Ao fugir, ele se livrou também de acusações de estupro e assédio sexual de dezenas de ex-alunas. Ainda assim, segue dando aulas para professores de ioga mundo afora, em países como México e Espanha em meses recentes.

“Ele se safou”, disse a diretora australiana Eva Orner no AFI Fest, evento do American Film Institute em Los Angeles. “Um dos objetivos do filme é fazer com que as pessoas mudem o nome de seus
estúdios de ioga e parem de fazer seus treinamentos e ir a suas aulas. Quem quer ser associado a um estuprador?”

O filme é feito com 60% de imagens de arquivo, muitas com Bikram em ação, de rabinho de cavalo e microfone sem fio, fazendo piadas graciosas ou politicamente incorretas.

Na década de 1990, ele lançou um programa de treinamento de US$ 10 mil (R$ 42 mil) para professores, em que todos os participantes, incluindo Bikram, ficavam hospedados num hotel por nove semanas.

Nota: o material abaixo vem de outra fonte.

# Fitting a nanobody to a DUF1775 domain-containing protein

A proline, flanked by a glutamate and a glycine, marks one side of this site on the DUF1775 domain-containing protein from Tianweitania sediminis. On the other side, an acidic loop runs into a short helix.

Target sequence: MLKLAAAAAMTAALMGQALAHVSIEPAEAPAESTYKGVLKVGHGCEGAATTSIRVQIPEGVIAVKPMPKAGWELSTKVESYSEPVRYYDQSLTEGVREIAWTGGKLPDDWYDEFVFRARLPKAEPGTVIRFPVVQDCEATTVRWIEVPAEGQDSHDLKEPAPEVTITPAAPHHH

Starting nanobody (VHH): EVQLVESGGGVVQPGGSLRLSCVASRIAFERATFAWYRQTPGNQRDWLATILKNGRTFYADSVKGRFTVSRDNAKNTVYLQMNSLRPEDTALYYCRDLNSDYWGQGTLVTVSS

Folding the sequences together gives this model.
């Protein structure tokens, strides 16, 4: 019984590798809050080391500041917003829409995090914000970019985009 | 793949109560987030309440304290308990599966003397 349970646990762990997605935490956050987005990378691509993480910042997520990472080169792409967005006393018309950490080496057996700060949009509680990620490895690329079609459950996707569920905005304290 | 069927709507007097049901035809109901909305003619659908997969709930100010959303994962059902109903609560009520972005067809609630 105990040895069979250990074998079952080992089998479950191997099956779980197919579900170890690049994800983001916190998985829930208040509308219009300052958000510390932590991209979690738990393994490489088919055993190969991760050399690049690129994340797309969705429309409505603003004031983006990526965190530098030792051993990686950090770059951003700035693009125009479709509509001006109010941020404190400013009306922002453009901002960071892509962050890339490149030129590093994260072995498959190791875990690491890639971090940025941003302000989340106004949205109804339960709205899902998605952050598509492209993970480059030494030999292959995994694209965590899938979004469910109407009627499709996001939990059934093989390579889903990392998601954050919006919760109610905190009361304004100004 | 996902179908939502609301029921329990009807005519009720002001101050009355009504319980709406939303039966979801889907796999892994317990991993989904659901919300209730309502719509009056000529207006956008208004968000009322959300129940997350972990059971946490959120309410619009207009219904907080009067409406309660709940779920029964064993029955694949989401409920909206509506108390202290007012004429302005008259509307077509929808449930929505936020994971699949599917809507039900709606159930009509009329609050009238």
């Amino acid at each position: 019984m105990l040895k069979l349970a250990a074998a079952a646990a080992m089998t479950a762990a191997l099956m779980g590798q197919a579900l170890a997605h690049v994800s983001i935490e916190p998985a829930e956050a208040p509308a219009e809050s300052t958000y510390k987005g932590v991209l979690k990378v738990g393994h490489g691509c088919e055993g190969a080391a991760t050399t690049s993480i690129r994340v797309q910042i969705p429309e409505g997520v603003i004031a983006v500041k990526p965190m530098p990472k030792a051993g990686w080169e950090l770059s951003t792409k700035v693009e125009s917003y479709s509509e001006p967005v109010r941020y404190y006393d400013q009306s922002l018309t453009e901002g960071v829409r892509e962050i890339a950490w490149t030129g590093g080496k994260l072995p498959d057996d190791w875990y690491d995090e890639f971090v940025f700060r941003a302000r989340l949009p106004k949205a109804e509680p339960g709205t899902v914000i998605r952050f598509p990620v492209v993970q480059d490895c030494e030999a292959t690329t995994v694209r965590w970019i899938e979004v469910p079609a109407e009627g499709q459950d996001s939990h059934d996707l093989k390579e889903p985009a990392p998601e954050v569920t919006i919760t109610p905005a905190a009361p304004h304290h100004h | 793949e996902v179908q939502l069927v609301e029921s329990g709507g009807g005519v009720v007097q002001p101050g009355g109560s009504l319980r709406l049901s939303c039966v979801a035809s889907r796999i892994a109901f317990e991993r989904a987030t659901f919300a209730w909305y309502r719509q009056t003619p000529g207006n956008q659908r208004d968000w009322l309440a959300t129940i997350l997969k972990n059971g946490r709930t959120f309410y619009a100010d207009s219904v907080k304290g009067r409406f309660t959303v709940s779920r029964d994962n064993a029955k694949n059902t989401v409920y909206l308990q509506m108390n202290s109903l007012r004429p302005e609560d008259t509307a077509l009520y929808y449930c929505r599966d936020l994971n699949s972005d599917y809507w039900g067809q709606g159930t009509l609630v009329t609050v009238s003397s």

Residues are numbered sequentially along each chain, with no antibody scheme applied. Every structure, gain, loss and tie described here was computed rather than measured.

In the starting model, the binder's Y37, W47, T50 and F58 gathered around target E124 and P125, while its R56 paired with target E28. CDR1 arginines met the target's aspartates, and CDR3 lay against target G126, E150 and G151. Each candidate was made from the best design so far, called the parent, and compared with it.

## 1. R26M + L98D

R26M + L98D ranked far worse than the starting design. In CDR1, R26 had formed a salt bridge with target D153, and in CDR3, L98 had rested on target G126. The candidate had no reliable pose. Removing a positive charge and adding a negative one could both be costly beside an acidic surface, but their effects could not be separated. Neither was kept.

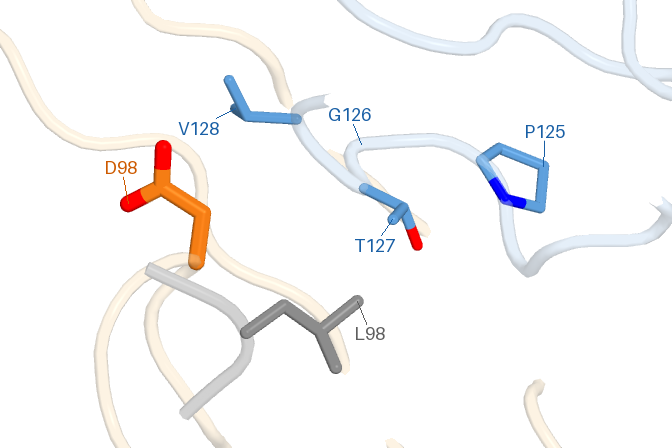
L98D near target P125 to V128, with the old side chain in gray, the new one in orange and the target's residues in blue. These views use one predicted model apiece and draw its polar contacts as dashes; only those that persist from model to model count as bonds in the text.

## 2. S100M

Foi quando começaram os abusos, segundo suas vítimas.

Orner, ganhadora do Oscar por produzir o documentário “Um Táxi para a Escuridão”, de 2007, disse que as filmagens de “Bikram” começaram antes da explosão do movimento MeToo e das acusações contra Harvey Weinstein, em 2017.

“É preciso pôr em contexto, porque antes do MeToo as pessoas não eram solidárias. As vítimas de Bikram não eram famosas, não tinham uma plataforma. Elas perderam tudo, sua comunidade, seus amigos, seu emprego”, disse a diretora. “São as minhas heroínas.”

A primeira vítima de abuso sexual, Sarah Baughn, estava na sessão do filme e afirmou que ficou tão traumatizada que acabou internada. “Foi difícil entender que no fundo eu fazia parte de um culto”, disse Baughn.

O documentário lembra a série “Wild Wild Country”, além de outros casos de abuso na comunidade da ioga e curandeiros afins. “É um fenômeno estranho, esse do guru”, diz Orner. “Essas pessoas dão soluções aos seus alunos, seja curando uma doença, um vício ou trauma. Há adulação, eles são admirados e isso traz poder. Em situações assim, há espaço para abuso.”

A diretora não pratica ioga, mas para entender o universo fez diversas aulas de “ioga quente”, como foram rebatizados os estúdios que retiraram Bikram de seus nomes. “Preciso dizer que me senti fantástica, principalmente os meus joelhos e ombros, que estavam bem debilitados”, diz. “Mas depois de fazer o filme, não vou incorporar à minha vida.”